Records from a dataset:
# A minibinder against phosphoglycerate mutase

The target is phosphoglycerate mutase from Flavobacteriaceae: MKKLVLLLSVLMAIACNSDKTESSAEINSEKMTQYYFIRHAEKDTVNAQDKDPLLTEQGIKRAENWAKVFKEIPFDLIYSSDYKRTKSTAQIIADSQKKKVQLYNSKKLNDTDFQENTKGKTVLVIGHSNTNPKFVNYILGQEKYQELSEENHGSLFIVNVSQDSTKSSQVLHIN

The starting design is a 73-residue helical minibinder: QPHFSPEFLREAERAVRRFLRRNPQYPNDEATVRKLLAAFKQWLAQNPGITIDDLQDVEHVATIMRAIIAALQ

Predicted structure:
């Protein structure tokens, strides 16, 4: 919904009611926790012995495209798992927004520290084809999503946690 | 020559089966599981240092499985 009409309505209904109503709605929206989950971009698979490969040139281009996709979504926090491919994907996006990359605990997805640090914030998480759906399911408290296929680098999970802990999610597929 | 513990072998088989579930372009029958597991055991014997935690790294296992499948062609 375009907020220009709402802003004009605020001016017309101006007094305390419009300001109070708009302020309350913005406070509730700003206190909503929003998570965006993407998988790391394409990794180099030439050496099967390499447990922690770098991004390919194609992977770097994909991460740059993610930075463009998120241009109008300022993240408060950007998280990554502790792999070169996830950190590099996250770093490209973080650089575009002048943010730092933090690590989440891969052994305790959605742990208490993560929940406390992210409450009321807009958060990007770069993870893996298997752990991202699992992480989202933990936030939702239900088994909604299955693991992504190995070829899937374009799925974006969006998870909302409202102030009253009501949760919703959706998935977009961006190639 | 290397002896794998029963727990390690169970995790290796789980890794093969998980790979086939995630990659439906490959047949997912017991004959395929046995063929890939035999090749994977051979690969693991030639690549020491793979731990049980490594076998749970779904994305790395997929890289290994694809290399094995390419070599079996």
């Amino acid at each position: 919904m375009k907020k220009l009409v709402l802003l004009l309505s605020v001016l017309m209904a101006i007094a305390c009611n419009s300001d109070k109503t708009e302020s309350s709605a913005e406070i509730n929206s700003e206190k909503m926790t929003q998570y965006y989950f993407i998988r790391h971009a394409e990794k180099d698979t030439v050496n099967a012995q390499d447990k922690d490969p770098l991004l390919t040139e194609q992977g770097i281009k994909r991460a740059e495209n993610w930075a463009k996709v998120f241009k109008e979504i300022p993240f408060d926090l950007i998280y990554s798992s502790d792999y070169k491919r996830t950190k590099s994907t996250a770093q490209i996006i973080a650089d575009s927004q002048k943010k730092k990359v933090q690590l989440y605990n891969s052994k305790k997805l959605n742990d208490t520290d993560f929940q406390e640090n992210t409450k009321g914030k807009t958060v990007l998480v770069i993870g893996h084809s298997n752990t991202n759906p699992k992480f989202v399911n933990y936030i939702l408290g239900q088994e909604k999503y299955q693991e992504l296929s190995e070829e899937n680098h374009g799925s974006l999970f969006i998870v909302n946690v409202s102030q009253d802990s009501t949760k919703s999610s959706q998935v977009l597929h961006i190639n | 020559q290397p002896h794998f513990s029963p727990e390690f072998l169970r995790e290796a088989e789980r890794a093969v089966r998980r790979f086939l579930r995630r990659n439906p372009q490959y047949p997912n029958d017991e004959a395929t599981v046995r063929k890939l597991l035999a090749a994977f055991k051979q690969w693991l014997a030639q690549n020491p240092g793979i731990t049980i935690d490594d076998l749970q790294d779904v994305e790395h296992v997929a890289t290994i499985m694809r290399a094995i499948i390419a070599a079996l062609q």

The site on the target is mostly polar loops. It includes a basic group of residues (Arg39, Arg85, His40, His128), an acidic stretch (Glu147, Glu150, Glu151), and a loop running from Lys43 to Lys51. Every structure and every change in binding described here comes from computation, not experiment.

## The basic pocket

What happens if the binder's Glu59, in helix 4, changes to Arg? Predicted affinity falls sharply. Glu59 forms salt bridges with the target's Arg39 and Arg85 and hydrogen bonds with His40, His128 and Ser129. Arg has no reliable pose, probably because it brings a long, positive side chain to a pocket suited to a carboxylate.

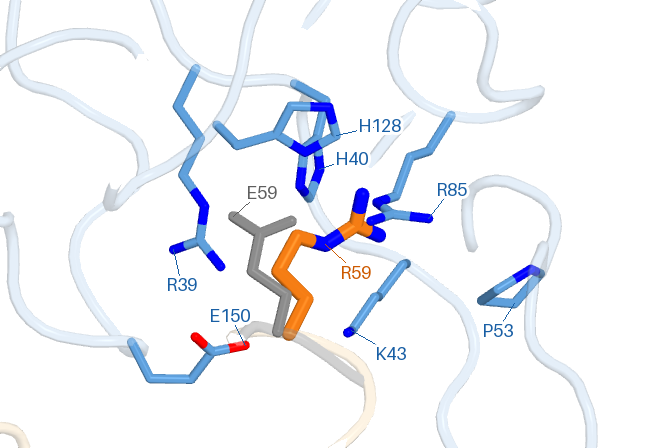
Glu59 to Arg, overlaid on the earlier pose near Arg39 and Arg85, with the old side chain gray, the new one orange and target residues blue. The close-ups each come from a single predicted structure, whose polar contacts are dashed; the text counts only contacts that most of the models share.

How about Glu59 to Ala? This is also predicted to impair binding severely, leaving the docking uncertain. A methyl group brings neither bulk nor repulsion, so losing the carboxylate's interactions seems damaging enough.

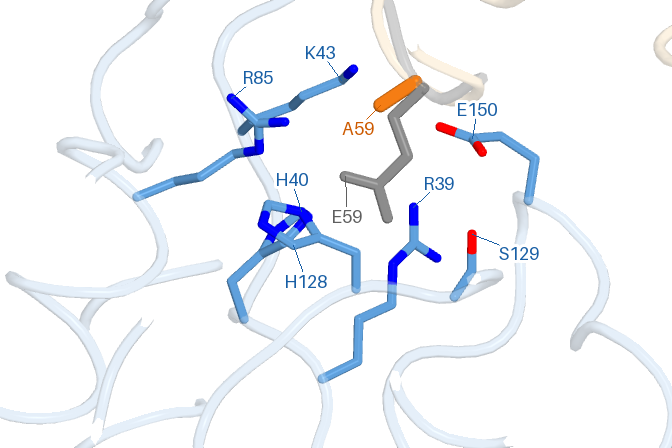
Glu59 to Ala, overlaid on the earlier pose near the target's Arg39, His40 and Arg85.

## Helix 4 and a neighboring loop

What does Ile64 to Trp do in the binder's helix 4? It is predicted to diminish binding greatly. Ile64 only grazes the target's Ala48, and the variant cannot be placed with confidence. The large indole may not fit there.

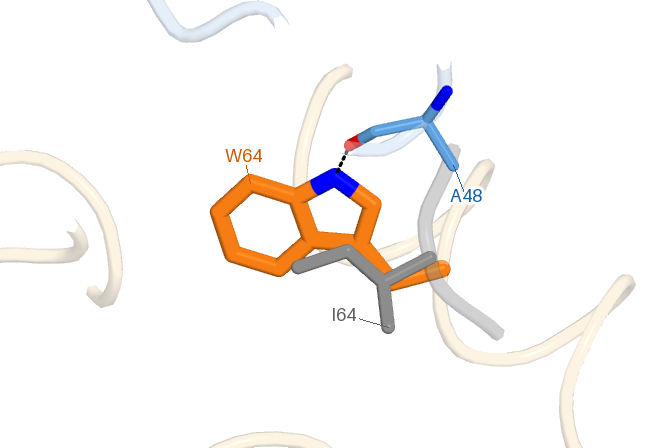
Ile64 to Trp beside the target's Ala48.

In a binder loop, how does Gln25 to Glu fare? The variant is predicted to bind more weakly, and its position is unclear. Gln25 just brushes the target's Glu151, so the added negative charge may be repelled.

● TASK BRIEF
Could you reproduce the records above exactly, leaving out the pictures?

● FINAL ANSWER
# A minibinder against phosphoglycerate mutase

The target is phosphoglycerate mutase from Flavobacteriaceae: MKKLVLLLSVLMAIACNSDKTESSAEINSEKMTQYYFIRHAEKDTVNAQDKDPLLTEQGIKRAENWAKVFKEIPFDLIYSSDYKRTKSTAQIIADSQKKKVQLYNSKKLNDTDFQENTKGKTVLVIGHSNTNPKFVNYILGQEKYQELSEENHGSLFIVNVSQDSTKSSQVLHIN

The starting design is a 73-residue helical minibinder: QPHFSPEFLREAERAVRRFLRRNPQYPNDEATVRKLLAAFKQWLAQNPGITIDDLQDVEHVATIMRAIIAALQ

Predicted structure:
């Protein structure tokens, strides 16, 4: 919904009611926790012995495209798992927004520290084809999503946690 | 020559089966599981240092499985 009409309505209904109503709605929206989950971009698979490969040139281009996709979504926090491919994907996006990359605990997805640090914030998480759906399911408290296929680098999970802990999610597929 | 513990072998088989579930372009029958597991055991014997935690790294296992499948062609 375009907020220009709402802003004009605020001016017309101006007094305390419009300001109070708009302020309350913005406070509730700003206190909503929003998570965006993407998988790391394409990794180099030439050496099967390499447990922690770098991004390919194609992977770097994909991460740059993610930075463009998120241009109008300022993240408060950007998280990554502790792999070169996830950190590099996250770093490209973080650089575009002048943010730092933090690590989440891969052994305790959605742990208490993560929940406390992210409450009321807009958060990007770069993870893996298997752990991202699992992480989202933990936030939702239900088994909604299955693991992504190995070829899937374009799925974006969006998870909302409202102030009253009501949760919703959706998935977009961006190639 | 290397002896794998029963727990390690169970995790290796789980890794093969998980790979086939995630990659439906490959047949997912017991004959395929046995063929890939035999090749994977051979690969693991030639690549020491793979731990049980490594076998749970779904994305790395997929890289290994694809290399094995390419070599079996």
């Amino acid at each position: 919904m375009k907020k220009l009409v709402l802003l004009l309505s605020v001016l017309m209904a101006i007094a305390c009611n419009s300001d109070k109503t708009e302020s309350s709605a913005e406070i509730n929206s700003e206190k909503m926790t929003q998570y965006y989950f993407i998988r790391h971009a394409e990794k180099d698979t030439v050496n099967a012995q390499d447990k922690d490969p770098l991004l390919t040139e194609q992977g770097i281009k994909r991460a740059e495209n993610w930075a463009k996709v998120f241009k109008e979504i300022p993240f408060d926090l950007i998280y990554s798992s502790d792999y070169k491919r996830t950190k590099s994907t996250a770093q490209i996006i973080a650089d575009s927004q002048k943010k730092k990359v933090q690590l989440y605990n891969s052994k305790k997805l959605n742990d208490t520290d993560f929940q406390e640090n992210t409450k009321g914030k807009t958060v990007l998480v770069i993870g893996h084809s298997n752990t991202n759906p699992k992480f989202v399911n933990y936030i939702l408290g239900q088994e909604k999503y299955q693991e992504l296929s190995e070829e899937n680098h374009g799925s974006l999970f969006i998870v909302n946690v409202s102030q009253d802990s009501t949760k919703s999610s959706q998935v977009l597929h961006i190639n | 020559q290397p002896h794998f513990s029963p727990e390690f072998l169970r995790e290796a088989e789980r890794a093969v089966r998980r790979f086939l579930r995630r990659n439906p372009q490959y047949p997912n029958d017991e004959a395929t599981v046995r063929k890939l597991l035999a090749a994977f055991k051979q690969w693991l014997a030639q690549n020491p240092g793979i731990t049980i935690d490594d076998l749970q790294d779904v994305e790395h296992v997929a890289t290994i499985m694809r290399a094995i499948i390419a070599a079996l062609q």

The site on the target is mostly polar loops. It includes a basic group of residues (Arg39, Arg85, His40, His128), an acidic stretch (Glu147, Glu150, Glu151), and a loop running from Lys43 to Lys51. Every structure and every change in binding described here comes from computation, not experiment.

## The basic pocket

What happens if the binder's Glu59, in helix 4, changes to Arg? Predicted affinity falls sharply. Glu59 forms salt bridges with the target's Arg39 and Arg85 and hydrogen bonds with His40, His128 and Ser129. Arg has no reliable pose, probably because it brings a long, positive side chain to a pocket suited to a carboxylate.

Glu59 to Arg, overlaid on the earlier pose near Arg39 and Arg85, with the old side chain gray, the new one orange and target residues blue. The close-ups each come from a single predicted structure, whose polar contacts are dashed; the text counts only contacts that most of the models share.

How about Glu59 to Ala? This is also predicted to impair binding severely, leaving the docking uncertain. A methyl group brings neither bulk nor repulsion, so losing the carboxylate's interactions seems damaging enough.

Glu59 to Ala, overlaid on the earlier pose near the target's Arg39, His40 and Arg85.

## Helix 4 and a neighboring loop

What does Ile64 to Trp do in the binder's helix 4? It is predicted to diminish binding greatly. Ile64 only grazes the target's Ala48, and the variant cannot be placed with confidence. The large indole may not fit there.

Ile64 to Trp beside the target's Ala48.

In a binder loop, how does Gln25 to Glu fare? The variant is predicted to bind more weakly, and its position is unclear. Gln25 just brushes the target's Glu151, so the added negative charge may be repelled.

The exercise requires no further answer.